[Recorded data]
▼

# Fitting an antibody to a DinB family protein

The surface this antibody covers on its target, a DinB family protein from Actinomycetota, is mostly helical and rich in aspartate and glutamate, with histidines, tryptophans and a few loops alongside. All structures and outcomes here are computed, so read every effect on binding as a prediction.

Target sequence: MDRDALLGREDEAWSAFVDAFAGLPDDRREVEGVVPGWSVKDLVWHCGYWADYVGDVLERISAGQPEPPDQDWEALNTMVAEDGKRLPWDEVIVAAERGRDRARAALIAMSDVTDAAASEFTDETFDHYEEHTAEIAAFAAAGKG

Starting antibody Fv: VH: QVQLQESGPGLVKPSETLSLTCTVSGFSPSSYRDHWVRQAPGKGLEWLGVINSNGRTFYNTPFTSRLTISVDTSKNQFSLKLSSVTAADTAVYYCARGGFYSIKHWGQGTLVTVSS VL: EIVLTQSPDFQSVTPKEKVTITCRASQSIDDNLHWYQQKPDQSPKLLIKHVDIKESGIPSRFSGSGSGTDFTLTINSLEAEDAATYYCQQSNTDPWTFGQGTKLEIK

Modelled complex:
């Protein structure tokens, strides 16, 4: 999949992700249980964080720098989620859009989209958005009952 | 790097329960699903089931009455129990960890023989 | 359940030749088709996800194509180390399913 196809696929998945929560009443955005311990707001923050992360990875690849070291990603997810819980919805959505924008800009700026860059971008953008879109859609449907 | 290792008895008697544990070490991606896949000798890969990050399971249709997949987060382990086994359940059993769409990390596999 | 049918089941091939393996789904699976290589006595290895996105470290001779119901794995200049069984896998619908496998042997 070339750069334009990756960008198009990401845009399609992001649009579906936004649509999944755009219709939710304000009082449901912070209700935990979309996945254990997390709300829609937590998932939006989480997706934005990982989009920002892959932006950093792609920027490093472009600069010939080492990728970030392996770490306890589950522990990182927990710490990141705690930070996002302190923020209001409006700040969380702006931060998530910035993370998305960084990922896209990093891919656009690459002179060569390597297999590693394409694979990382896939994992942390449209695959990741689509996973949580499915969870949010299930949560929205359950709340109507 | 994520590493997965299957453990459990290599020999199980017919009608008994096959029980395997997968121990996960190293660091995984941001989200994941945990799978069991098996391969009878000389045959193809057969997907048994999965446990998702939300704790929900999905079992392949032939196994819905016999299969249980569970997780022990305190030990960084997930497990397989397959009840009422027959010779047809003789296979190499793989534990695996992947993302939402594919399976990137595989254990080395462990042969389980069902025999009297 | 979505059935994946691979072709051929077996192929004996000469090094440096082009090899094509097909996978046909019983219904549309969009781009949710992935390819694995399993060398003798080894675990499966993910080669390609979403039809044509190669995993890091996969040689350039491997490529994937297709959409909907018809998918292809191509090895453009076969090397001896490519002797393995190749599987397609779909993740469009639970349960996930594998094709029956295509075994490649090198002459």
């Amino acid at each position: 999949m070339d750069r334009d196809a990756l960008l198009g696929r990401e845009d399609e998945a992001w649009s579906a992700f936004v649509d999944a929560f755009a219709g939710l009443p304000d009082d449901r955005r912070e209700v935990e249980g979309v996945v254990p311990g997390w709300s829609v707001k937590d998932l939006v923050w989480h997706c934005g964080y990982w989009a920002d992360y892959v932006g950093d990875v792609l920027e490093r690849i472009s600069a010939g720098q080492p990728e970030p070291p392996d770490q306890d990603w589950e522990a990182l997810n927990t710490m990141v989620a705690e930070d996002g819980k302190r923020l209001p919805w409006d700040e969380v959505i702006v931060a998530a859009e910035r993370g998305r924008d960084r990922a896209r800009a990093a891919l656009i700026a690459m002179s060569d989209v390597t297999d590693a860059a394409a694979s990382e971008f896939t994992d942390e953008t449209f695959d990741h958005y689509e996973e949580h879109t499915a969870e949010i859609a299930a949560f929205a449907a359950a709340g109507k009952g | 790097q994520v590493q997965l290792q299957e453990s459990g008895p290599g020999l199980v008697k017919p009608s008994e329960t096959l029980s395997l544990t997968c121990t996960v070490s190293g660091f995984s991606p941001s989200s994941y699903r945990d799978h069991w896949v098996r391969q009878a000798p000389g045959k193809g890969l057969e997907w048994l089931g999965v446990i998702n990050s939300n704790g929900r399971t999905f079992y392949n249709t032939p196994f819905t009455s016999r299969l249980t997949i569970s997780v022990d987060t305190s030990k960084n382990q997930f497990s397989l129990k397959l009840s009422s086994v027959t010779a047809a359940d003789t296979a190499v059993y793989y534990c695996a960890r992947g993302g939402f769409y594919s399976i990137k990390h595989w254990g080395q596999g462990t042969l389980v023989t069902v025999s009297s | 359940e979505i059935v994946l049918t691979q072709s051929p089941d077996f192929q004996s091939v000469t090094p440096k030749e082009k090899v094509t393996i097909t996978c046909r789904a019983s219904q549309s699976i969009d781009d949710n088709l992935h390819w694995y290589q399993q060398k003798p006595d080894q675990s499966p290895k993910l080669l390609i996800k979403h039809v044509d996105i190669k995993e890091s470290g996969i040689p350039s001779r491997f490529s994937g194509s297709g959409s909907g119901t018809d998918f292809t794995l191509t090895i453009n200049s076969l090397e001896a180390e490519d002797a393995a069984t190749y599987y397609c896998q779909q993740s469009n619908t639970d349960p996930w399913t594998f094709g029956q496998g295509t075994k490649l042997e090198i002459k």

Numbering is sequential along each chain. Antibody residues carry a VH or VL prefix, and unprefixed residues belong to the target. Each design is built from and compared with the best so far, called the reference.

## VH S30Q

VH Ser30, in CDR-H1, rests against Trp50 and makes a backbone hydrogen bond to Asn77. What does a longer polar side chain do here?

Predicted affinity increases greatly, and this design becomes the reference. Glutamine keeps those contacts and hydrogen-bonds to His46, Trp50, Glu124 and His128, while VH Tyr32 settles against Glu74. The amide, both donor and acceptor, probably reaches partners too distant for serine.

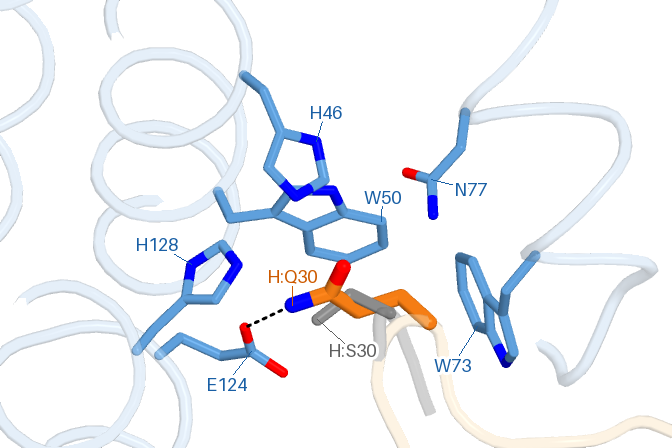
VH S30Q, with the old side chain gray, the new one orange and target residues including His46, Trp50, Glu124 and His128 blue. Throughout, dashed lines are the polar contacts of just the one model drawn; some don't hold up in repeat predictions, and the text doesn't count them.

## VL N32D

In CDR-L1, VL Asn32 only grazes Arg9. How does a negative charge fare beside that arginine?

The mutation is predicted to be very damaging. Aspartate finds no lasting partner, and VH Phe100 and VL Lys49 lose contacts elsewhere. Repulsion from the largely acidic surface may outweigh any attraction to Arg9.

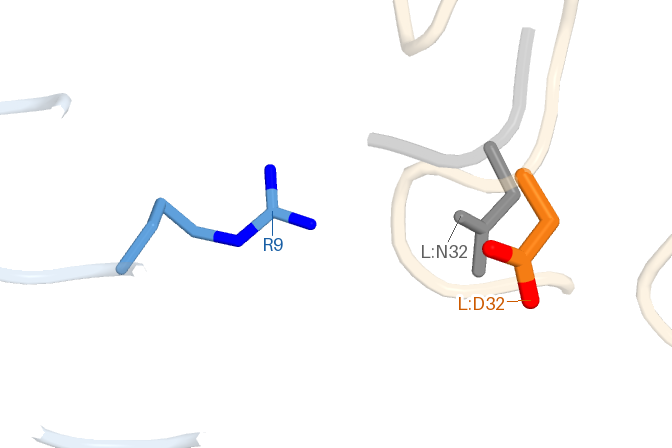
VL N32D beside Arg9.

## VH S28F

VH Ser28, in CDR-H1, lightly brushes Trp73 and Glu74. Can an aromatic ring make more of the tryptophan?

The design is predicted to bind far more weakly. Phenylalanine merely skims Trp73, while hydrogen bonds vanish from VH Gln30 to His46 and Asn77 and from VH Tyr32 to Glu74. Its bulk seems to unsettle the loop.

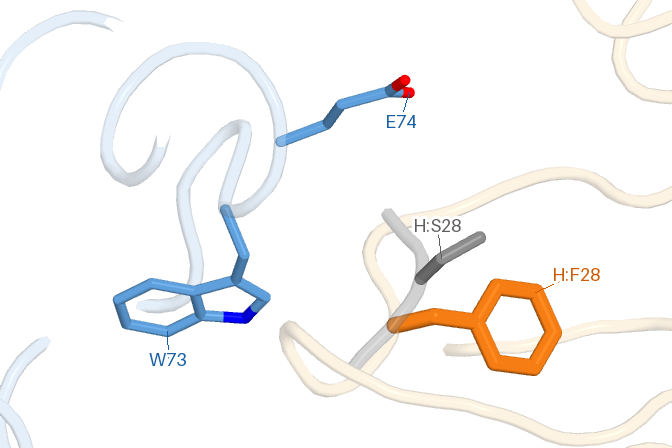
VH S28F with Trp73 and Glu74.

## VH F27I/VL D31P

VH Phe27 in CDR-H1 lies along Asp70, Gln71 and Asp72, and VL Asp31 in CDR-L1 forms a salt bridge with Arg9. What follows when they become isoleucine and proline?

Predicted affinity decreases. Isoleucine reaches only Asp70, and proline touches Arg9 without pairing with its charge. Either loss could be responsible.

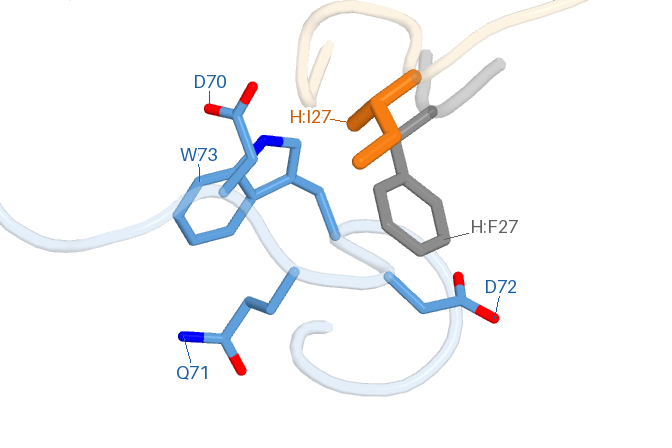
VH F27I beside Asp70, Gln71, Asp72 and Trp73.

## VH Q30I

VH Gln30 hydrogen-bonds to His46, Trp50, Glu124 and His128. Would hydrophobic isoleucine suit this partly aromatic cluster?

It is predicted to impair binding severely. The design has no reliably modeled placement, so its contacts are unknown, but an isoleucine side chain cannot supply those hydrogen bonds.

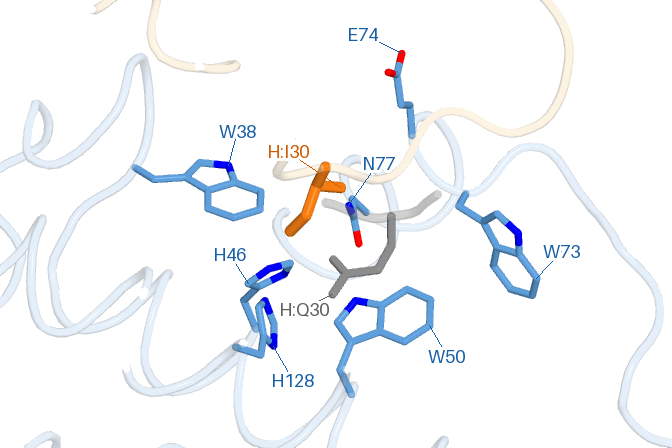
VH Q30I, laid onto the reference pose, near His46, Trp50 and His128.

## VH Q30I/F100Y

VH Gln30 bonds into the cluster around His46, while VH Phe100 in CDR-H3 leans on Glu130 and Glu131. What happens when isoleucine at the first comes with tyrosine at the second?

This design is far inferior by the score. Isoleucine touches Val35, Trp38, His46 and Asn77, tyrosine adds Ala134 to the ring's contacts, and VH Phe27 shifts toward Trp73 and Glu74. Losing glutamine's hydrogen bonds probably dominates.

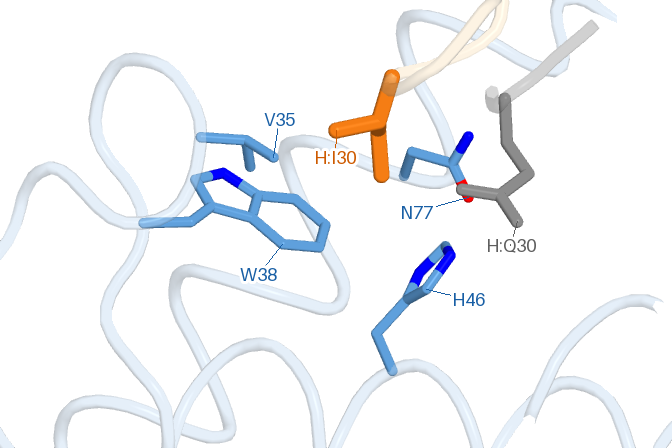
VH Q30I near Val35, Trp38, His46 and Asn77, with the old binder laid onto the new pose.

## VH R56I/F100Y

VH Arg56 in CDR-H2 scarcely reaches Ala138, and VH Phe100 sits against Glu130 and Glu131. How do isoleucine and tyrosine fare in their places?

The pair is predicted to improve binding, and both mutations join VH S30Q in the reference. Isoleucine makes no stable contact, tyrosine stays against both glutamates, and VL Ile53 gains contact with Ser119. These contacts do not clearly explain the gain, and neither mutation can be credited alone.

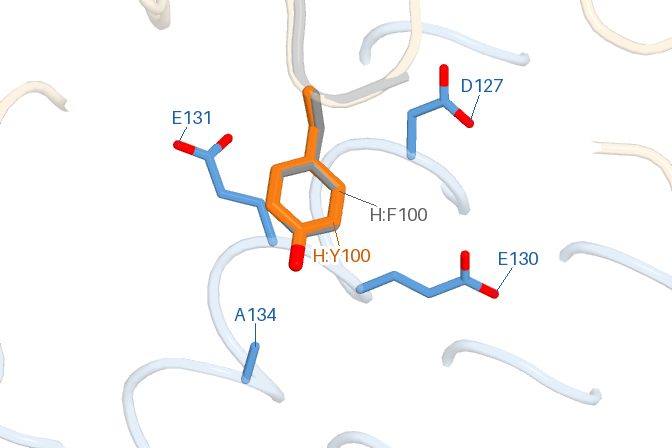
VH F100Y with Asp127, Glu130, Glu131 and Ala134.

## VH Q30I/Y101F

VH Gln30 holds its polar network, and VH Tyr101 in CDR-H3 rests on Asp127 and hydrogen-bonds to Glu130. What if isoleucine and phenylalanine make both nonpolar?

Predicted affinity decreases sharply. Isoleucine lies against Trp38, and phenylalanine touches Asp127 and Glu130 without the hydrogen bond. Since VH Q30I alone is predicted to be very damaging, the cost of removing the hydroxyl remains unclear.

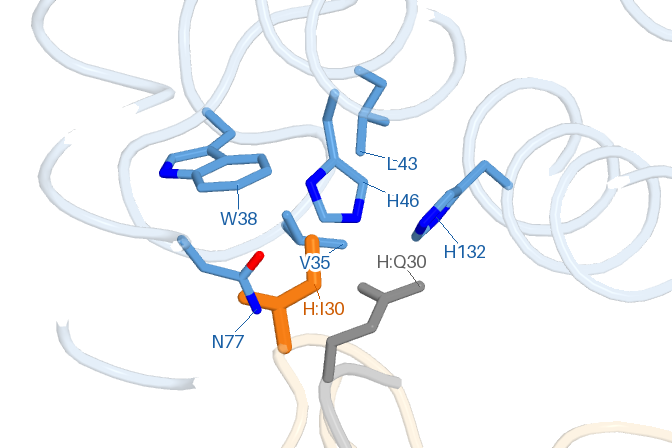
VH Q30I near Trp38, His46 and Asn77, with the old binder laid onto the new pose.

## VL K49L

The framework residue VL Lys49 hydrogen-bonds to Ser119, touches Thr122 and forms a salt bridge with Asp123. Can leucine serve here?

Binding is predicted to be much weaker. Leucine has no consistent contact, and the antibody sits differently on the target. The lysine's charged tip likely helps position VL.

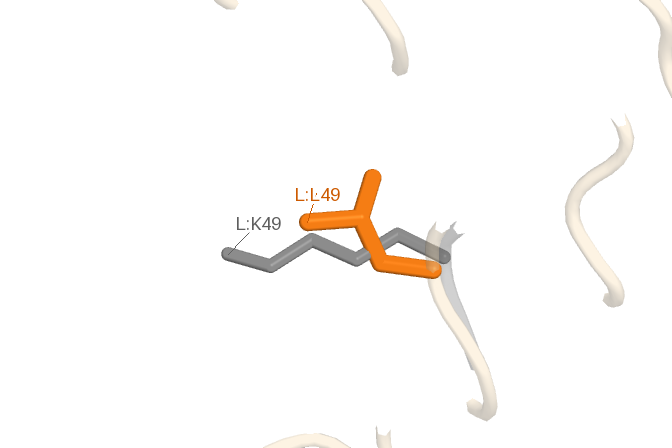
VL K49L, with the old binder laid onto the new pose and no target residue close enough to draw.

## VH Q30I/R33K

▲

§ Task
Word for word, restate the data above from its first line down to and including the line with "The surface this".

§ Result for this exercise
# Fitting an antibody to a DinB family protein

The surface this antibody covers on its target, a DinB family protein from Actinomycetota, is mostly helical and rich in aspartate and glutamate, with histidines, tryptophans and a few loops alongside. All structures and outcomes here are computed, so read every effect on binding as a prediction.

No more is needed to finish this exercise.